**WHAT TO WORK ON**. Search the entries below for the word "prediction" and copy each line that has it.

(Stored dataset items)

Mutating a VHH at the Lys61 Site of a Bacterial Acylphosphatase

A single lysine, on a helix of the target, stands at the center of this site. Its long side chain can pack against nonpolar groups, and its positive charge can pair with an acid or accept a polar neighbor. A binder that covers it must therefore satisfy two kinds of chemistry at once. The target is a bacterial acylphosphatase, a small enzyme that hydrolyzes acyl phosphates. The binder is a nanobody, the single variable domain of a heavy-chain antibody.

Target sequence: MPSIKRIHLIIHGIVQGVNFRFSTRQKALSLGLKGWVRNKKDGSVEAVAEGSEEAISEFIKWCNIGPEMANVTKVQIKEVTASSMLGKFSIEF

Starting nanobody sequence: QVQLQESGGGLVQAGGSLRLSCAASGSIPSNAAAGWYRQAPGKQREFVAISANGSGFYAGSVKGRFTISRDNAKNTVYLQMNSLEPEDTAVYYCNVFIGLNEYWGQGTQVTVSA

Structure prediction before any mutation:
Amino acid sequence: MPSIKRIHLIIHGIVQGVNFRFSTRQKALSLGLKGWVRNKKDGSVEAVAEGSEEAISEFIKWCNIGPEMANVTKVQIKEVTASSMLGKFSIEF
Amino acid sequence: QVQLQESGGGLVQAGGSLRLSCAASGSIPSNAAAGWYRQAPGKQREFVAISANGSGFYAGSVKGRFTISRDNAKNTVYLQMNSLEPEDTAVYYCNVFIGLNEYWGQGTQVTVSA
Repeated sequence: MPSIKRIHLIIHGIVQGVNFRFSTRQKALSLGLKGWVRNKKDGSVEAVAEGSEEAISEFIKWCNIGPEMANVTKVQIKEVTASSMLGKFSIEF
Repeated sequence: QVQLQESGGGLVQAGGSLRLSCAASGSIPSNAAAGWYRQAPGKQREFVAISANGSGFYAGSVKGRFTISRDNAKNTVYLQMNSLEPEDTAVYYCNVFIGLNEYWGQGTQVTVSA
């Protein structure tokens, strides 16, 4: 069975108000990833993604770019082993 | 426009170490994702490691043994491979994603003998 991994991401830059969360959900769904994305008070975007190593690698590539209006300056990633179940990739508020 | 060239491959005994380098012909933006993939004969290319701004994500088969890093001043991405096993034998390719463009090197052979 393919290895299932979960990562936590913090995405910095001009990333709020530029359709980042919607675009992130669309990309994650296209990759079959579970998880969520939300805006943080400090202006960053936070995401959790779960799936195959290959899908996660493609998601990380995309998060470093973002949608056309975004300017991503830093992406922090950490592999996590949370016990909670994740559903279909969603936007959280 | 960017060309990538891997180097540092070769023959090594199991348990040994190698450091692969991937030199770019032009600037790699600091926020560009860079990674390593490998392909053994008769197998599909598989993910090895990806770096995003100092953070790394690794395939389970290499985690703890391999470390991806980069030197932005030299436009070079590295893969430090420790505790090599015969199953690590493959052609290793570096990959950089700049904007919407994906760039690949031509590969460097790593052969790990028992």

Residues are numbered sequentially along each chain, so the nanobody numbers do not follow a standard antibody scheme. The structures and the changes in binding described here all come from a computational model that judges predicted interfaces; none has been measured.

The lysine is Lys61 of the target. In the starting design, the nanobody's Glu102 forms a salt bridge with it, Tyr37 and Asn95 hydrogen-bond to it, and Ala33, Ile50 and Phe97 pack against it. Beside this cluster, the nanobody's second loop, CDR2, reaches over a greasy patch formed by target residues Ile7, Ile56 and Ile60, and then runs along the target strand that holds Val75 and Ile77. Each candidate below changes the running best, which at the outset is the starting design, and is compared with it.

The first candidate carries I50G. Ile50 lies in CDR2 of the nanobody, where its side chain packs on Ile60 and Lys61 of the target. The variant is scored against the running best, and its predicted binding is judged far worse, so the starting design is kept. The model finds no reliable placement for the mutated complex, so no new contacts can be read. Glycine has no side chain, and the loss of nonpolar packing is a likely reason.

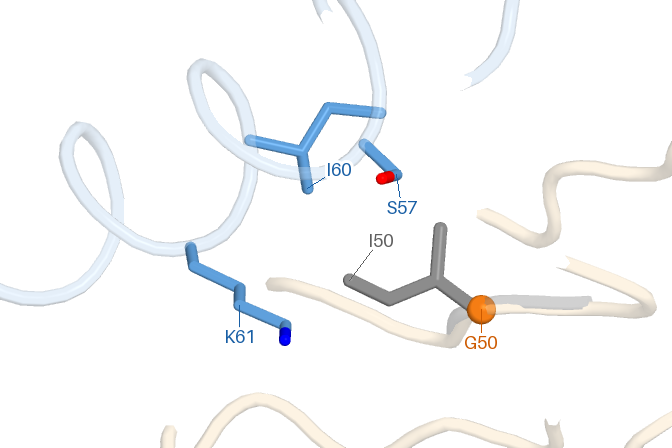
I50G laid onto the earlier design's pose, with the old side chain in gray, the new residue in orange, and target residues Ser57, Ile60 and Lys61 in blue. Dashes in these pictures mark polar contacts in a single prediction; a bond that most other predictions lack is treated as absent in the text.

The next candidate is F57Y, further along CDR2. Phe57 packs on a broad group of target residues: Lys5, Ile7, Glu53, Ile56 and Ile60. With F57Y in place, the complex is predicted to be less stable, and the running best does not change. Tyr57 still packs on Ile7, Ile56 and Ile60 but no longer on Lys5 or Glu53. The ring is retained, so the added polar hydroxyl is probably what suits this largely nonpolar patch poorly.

**OUTPUT FOR THIS EXERCISE**.
Structure prediction before any mutation:
I50G laid onto the earlier design's pose, with the old side chain in gray, the new residue in orange, and target residues Ser57, Ile60 and Lys61 in blue. Dashes in these pictures mark polar contacts in a single prediction; a bond that most other predictions lack is treated as absent in the text.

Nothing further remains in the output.